▶ _WHAT TO PRODUCE_
Only the images are to be dropped; the records themselves must be repeated exactly.

(Items from a dataset)

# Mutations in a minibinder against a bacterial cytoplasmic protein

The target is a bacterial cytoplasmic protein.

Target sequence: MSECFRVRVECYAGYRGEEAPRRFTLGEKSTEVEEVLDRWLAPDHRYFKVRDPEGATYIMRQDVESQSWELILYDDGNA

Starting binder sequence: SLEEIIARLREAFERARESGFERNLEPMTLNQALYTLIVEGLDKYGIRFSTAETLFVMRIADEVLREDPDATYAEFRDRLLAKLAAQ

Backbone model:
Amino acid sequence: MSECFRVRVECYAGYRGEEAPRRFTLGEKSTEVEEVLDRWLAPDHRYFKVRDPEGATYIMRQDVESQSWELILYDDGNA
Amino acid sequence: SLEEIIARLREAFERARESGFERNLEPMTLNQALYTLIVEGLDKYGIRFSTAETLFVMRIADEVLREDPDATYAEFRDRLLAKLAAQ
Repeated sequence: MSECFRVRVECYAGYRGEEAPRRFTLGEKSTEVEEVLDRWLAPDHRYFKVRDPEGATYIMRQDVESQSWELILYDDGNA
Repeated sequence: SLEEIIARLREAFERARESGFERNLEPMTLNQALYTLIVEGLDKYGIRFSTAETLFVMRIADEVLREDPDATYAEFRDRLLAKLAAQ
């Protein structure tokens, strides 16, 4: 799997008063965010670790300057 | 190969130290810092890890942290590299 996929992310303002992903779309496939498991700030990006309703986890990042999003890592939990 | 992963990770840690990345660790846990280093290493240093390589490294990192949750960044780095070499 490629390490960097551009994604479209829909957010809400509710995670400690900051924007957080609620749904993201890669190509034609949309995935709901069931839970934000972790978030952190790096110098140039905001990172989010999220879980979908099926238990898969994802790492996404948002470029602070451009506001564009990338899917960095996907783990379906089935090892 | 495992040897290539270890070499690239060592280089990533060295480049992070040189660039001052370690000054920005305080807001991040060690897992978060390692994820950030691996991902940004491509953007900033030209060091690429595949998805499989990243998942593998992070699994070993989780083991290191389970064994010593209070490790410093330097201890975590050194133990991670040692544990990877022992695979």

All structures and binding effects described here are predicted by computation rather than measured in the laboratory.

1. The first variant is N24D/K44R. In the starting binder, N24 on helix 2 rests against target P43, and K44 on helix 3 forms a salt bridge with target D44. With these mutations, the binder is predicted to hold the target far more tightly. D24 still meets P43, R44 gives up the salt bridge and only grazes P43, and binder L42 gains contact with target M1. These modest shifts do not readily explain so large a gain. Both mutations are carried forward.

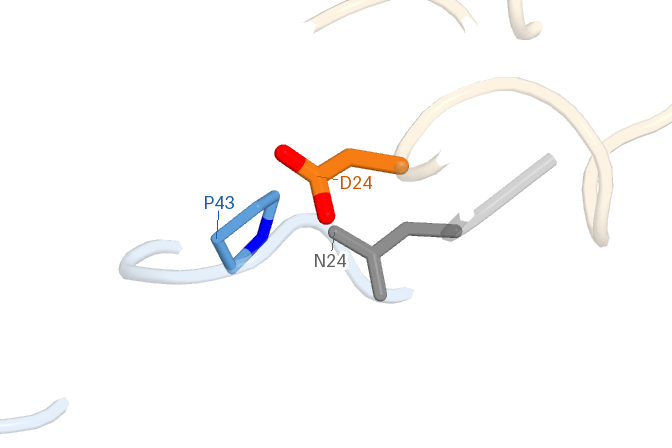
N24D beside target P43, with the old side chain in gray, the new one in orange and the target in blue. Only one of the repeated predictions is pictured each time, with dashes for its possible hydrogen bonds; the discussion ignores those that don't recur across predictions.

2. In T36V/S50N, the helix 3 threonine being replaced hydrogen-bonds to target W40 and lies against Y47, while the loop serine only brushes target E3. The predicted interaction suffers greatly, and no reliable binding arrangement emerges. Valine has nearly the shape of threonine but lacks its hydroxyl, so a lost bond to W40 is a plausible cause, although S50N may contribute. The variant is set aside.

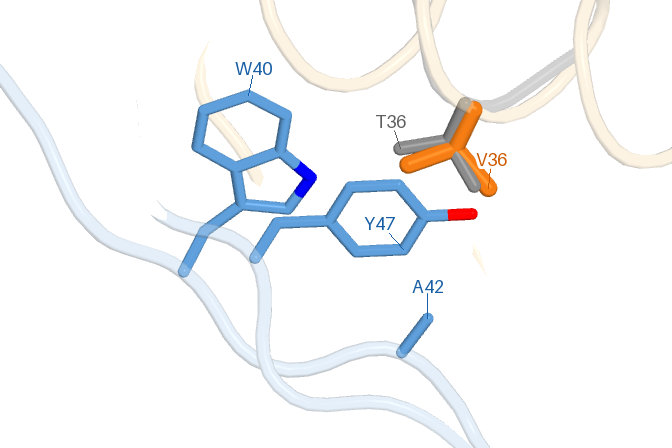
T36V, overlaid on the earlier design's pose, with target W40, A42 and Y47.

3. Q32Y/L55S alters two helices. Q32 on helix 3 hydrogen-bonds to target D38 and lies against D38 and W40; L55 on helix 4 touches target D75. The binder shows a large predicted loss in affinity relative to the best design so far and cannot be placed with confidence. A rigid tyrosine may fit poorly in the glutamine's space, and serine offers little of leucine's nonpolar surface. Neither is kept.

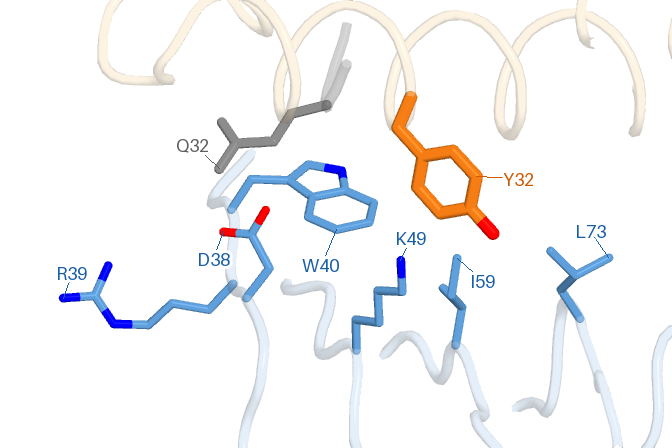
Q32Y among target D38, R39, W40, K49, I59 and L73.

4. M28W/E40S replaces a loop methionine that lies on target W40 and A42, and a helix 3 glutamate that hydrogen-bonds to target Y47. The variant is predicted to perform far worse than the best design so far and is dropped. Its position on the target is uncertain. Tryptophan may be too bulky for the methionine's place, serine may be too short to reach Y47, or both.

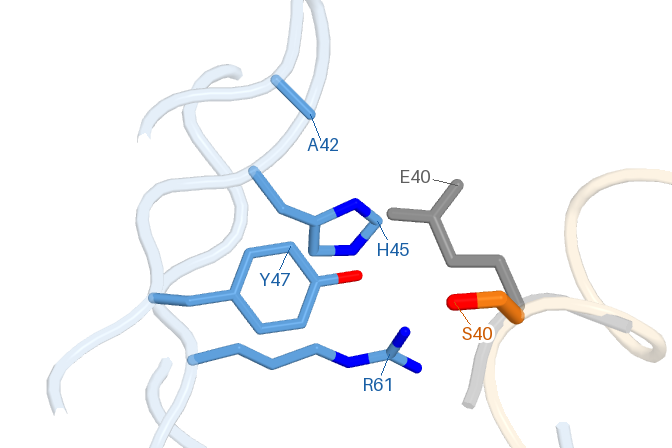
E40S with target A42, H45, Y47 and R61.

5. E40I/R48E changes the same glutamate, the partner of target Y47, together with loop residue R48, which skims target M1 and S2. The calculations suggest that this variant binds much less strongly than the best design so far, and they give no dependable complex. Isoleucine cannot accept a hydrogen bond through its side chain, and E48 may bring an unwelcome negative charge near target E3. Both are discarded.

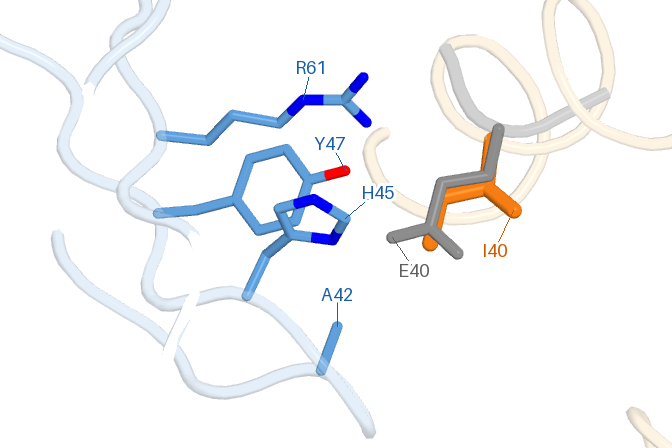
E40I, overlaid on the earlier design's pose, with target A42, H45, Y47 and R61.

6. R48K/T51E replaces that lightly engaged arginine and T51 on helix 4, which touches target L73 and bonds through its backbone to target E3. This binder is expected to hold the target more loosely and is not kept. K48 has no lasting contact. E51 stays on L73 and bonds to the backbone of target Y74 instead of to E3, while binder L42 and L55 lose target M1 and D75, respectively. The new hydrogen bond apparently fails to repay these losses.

▶ _TASK ANSWER_
# Mutations in a minibinder against a bacterial cytoplasmic protein

The target is a bacterial cytoplasmic protein.

Target sequence: MSECFRVRVECYAGYRGEEAPRRFTLGEKSTEVEEVLDRWLAPDHRYFKVRDPEGATYIMRQDVESQSWELILYDDGNA

Starting binder sequence: SLEEIIARLREAFERARESGFERNLEPMTLNQALYTLIVEGLDKYGIRFSTAETLFVMRIADEVLREDPDATYAEFRDRLLAKLAAQ

Backbone model:
Amino acid sequence: MSECFRVRVECYAGYRGEEAPRRFTLGEKSTEVEEVLDRWLAPDHRYFKVRDPEGATYIMRQDVESQSWELILYDDGNA
Amino acid sequence: SLEEIIARLREAFERARESGFERNLEPMTLNQALYTLIVEGLDKYGIRFSTAETLFVMRIADEVLREDPDATYAEFRDRLLAKLAAQ
Repeated sequence: MSECFRVRVECYAGYRGEEAPRRFTLGEKSTEVEEVLDRWLAPDHRYFKVRDPEGATYIMRQDVESQSWELILYDDGNA
Repeated sequence: SLEEIIARLREAFERARESGFERNLEPMTLNQALYTLIVEGLDKYGIRFSTAETLFVMRIADEVLREDPDATYAEFRDRLLAKLAAQ
């Protein structure tokens, strides 16, 4: 799997008063965010670790300057 | 190969130290810092890890942290590299 996929992310303002992903779309496939498991700030990006309703986890990042999003890592939990 | 992963990770840690990345660790846990280093290493240093390589490294990192949750960044780095070499 490629390490960097551009994604479209829909957010809400509710995670400690900051924007957080609620749904993201890669190509034609949309995935709901069931839970934000972790978030952190790096110098140039905001990172989010999220879980979908099926238990898969994802790492996404948002470029602070451009506001564009990338899917960095996907783990379906089935090892 | 495992040897290539270890070499690239060592280089990533060295480049992070040189660039001052370690000054920005305080807001991040060690897992978060390692994820950030691996991902940004491509953007900033030209060091690429595949998805499989990243998942593998992070699994070993989780083991290191389970064994010593209070490790410093330097201890975590050194133990991670040692544990990877022992695979």

All structures and binding effects described here are predicted by computation rather than measured in the laboratory.

1. The first variant is N24D/K44R. In the starting binder, N24 on helix 2 rests against target P43, and K44 on helix 3 forms a salt bridge with target D44. With these mutations, the binder is predicted to hold the target far more tightly. D24 still meets P43, R44 gives up the salt bridge and only grazes P43, and binder L42 gains contact with target M1. These modest shifts do not readily explain so large a gain. Both mutations are carried forward.

N24D beside target P43, with the old side chain in gray, the new one in orange and the target in blue. Only one of the repeated predictions is pictured each time, with dashes for its possible hydrogen bonds; the discussion ignores those that don't recur across predictions.

2. In T36V/S50N, the helix 3 threonine being replaced hydrogen-bonds to target W40 and lies against Y47, while the loop serine only brushes target E3. The predicted interaction suffers greatly, and no reliable binding arrangement emerges. Valine has nearly the shape of threonine but lacks its hydroxyl, so a lost bond to W40 is a plausible cause, although S50N may contribute. The variant is set aside.

T36V, overlaid on the earlier design's pose, with target W40, A42 and Y47.

3. Q32Y/L55S alters two helices. Q32 on helix 3 hydrogen-bonds to target D38 and lies against D38 and W40; L55 on helix 4 touches target D75. The binder shows a large predicted loss in affinity relative to the best design so far and cannot be placed with confidence. A rigid tyrosine may fit poorly in the glutamine's space, and serine offers little of leucine's nonpolar surface. Neither is kept.

Q32Y among target D38, R39, W40, K49, I59 and L73.

4. M28W/E40S replaces a loop methionine that lies on target W40 and A42, and a helix 3 glutamate that hydrogen-bonds to target Y47. The variant is predicted to perform far worse than the best design so far and is dropped. Its position on the target is uncertain. Tryptophan may be too bulky for the methionine's place, serine may be too short to reach Y47, or both.

E40S with target A42, H45, Y47 and R61.

5. E40I/R48E changes the same glutamate, the partner of target Y47, together with loop residue R48, which skims target M1 and S2. The calculations suggest that this variant binds much less strongly than the best design so far, and they give no dependable complex. Isoleucine cannot accept a hydrogen bond through its side chain, and E48 may bring an unwelcome negative charge near target E3. Both are discarded.

E40I, overlaid on the earlier design's pose, with target A42, H45, Y47 and R61.

6. R48K/T51E replaces that lightly engaged arginine and T51 on helix 4, which touches target L73 and bonds through its backbone to target E3. This binder is expected to hold the target more loosely and is not kept. K48 has no lasting contact. E51 stays on L73 and bonds to the backbone of target Y74 instead of to E3, while binder L42 and L55 lose target M1 and D75, respectively. The new hydrogen bond apparently fails to repay these losses.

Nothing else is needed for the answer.